[Source records — start]

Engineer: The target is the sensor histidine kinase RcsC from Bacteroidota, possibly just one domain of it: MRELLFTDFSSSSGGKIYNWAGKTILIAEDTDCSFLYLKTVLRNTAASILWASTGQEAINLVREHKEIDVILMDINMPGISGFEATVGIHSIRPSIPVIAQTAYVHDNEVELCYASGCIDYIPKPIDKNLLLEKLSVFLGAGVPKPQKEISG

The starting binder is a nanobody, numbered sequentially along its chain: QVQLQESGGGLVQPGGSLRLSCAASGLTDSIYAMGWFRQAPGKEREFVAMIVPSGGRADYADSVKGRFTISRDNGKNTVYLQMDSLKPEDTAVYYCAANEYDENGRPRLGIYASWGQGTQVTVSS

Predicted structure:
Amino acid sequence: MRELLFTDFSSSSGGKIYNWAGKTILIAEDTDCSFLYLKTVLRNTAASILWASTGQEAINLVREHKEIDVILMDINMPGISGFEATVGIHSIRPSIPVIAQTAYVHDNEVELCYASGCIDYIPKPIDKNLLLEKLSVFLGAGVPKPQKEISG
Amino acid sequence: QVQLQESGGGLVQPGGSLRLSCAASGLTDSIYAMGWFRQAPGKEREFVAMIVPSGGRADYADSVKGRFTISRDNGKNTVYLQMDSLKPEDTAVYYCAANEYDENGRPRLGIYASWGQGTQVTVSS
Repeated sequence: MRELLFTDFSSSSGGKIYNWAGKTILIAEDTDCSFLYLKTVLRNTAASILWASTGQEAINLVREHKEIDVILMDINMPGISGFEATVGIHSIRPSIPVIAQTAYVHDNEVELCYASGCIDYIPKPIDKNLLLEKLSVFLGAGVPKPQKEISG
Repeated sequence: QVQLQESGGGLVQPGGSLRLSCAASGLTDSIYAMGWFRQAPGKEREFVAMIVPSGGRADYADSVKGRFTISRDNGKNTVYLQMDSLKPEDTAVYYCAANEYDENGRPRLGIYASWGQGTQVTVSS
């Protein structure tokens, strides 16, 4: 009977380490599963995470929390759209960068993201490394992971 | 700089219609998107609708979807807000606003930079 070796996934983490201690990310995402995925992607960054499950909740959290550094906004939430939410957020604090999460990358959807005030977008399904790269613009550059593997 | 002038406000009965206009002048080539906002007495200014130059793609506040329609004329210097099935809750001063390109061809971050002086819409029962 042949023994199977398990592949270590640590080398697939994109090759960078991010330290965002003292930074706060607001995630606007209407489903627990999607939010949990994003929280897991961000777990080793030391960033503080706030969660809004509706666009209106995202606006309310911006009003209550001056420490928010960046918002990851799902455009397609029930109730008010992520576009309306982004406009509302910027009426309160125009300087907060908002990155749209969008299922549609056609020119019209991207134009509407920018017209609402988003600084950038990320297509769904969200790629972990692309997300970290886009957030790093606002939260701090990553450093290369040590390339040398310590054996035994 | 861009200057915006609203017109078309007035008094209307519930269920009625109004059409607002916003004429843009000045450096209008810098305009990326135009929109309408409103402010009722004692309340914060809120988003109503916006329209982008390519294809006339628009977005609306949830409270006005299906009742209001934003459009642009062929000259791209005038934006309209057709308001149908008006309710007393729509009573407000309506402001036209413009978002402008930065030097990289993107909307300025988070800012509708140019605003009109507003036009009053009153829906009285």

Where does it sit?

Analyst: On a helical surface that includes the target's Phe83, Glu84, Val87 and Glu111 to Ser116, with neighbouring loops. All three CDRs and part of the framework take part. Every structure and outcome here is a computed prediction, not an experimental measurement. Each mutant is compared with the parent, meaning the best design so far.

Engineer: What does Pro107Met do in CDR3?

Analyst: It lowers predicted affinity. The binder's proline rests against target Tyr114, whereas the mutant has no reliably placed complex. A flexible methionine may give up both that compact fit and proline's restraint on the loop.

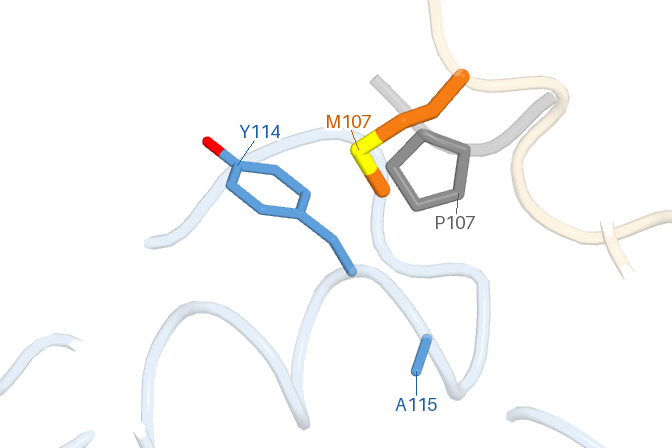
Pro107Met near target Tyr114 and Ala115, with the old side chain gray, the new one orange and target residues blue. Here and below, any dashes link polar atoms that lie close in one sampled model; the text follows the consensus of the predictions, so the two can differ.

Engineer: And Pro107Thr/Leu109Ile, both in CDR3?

[Source records — finish]

Write out each entry exactly as given, but skip the pictures.

Engineer: The target is the sensor histidine kinase RcsC from Bacteroidota, possibly just one domain of it: MRELLFTDFSSSSGGKIYNWAGKTILIAEDTDCSFLYLKTVLRNTAASILWASTGQEAINLVREHKEIDVILMDINMPGISGFEATVGIHSIRPSIPVIAQTAYVHDNEVELCYASGCIDYIPKPIDKNLLLEKLSVFLGAGVPKPQKEISG

The starting binder is a nanobody, numbered sequentially along its chain: QVQLQESGGGLVQPGGSLRLSCAASGLTDSIYAMGWFRQAPGKEREFVAMIVPSGGRADYADSVKGRFTISRDNGKNTVYLQMDSLKPEDTAVYYCAANEYDENGRPRLGIYASWGQGTQVTVSS

Predicted structure:
Amino acid sequence: MRELLFTDFSSSSGGKIYNWAGKTILIAEDTDCSFLYLKTVLRNTAASILWASTGQEAINLVREHKEIDVILMDINMPGISGFEATVGIHSIRPSIPVIAQTAYVHDNEVELCYASGCIDYIPKPIDKNLLLEKLSVFLGAGVPKPQKEISG
Amino acid sequence: QVQLQESGGGLVQPGGSLRLSCAASGLTDSIYAMGWFRQAPGKEREFVAMIVPSGGRADYADSVKGRFTISRDNGKNTVYLQMDSLKPEDTAVYYCAANEYDENGRPRLGIYASWGQGTQVTVSS
Repeated sequence: MRELLFTDFSSSSGGKIYNWAGKTILIAEDTDCSFLYLKTVLRNTAASILWASTGQEAINLVREHKEIDVILMDINMPGISGFEATVGIHSIRPSIPVIAQTAYVHDNEVELCYASGCIDYIPKPIDKNLLLEKLSVFLGAGVPKPQKEISG
Repeated sequence: QVQLQESGGGLVQPGGSLRLSCAASGLTDSIYAMGWFRQAPGKEREFVAMIVPSGGRADYADSVKGRFTISRDNGKNTVYLQMDSLKPEDTAVYYCAANEYDENGRPRLGIYASWGQGTQVTVSS
């Protein structure tokens, strides 16, 4: 009977380490599963995470929390759209960068993201490394992971 | 700089219609998107609708979807807000606003930079 070796996934983490201690990310995402995925992607960054499950909740959290550094906004939430939410957020604090999460990358959807005030977008399904790269613009550059593997 | 002038406000009965206009002048080539906002007495200014130059793609506040329609004329210097099935809750001063390109061809971050002086819409029962 042949023994199977398990592949270590640590080398697939994109090759960078991010330290965002003292930074706060607001995630606007209407489903627990999607939010949990994003929280897991961000777990080793030391960033503080706030969660809004509706666009209106995202606006309310911006009003209550001056420490928010960046918002990851799902455009397609029930109730008010992520576009309306982004406009509302910027009426309160125009300087907060908002990155749209969008299922549609056609020119019209991207134009509407920018017209609402988003600084950038990320297509769904969200790629972990692309997300970290886009957030790093606002939260701090990553450093290369040590390339040398310590054996035994 | 861009200057915006609203017109078309007035008094209307519930269920009625109004059409607002916003004429843009000045450096209008810098305009990326135009929109309408409103402010009722004692309340914060809120988003109503916006329209982008390519294809006339628009977005609306949830409270006005299906009742209001934003459009642009062929000259791209005038934006309209057709308001149908008006309710007393729509009573407000309506402001036209413009978002402008930065030097990289993107909307300025988070800012509708140019605003009109507003036009009053009153829906009285």

Where does it sit?

Analyst: On a helical surface that includes the target's Phe83, Glu84, Val87 and Glu111 to Ser116, with neighbouring loops. All three CDRs and part of the framework take part. Every structure and outcome here is a computed prediction, not an experimental measurement. Each mutant is compared with the parent, meaning the best design so far.

Engineer: What does Pro107Met do in CDR3?

Analyst: It lowers predicted affinity. The binder's proline rests against target Tyr114, whereas the mutant has no reliably placed complex. A flexible methionine may give up both that compact fit and proline's restraint on the loop.

Pro107Met near target Tyr114 and Ala115, with the old side chain gray, the new one orange and target residues blue. Here and below, any dashes link polar atoms that lie close in one sampled model; the text follows the consensus of the predictions, so the two can differ.

Engineer: And Pro107Thr/Leu109Ile, both in CDR3?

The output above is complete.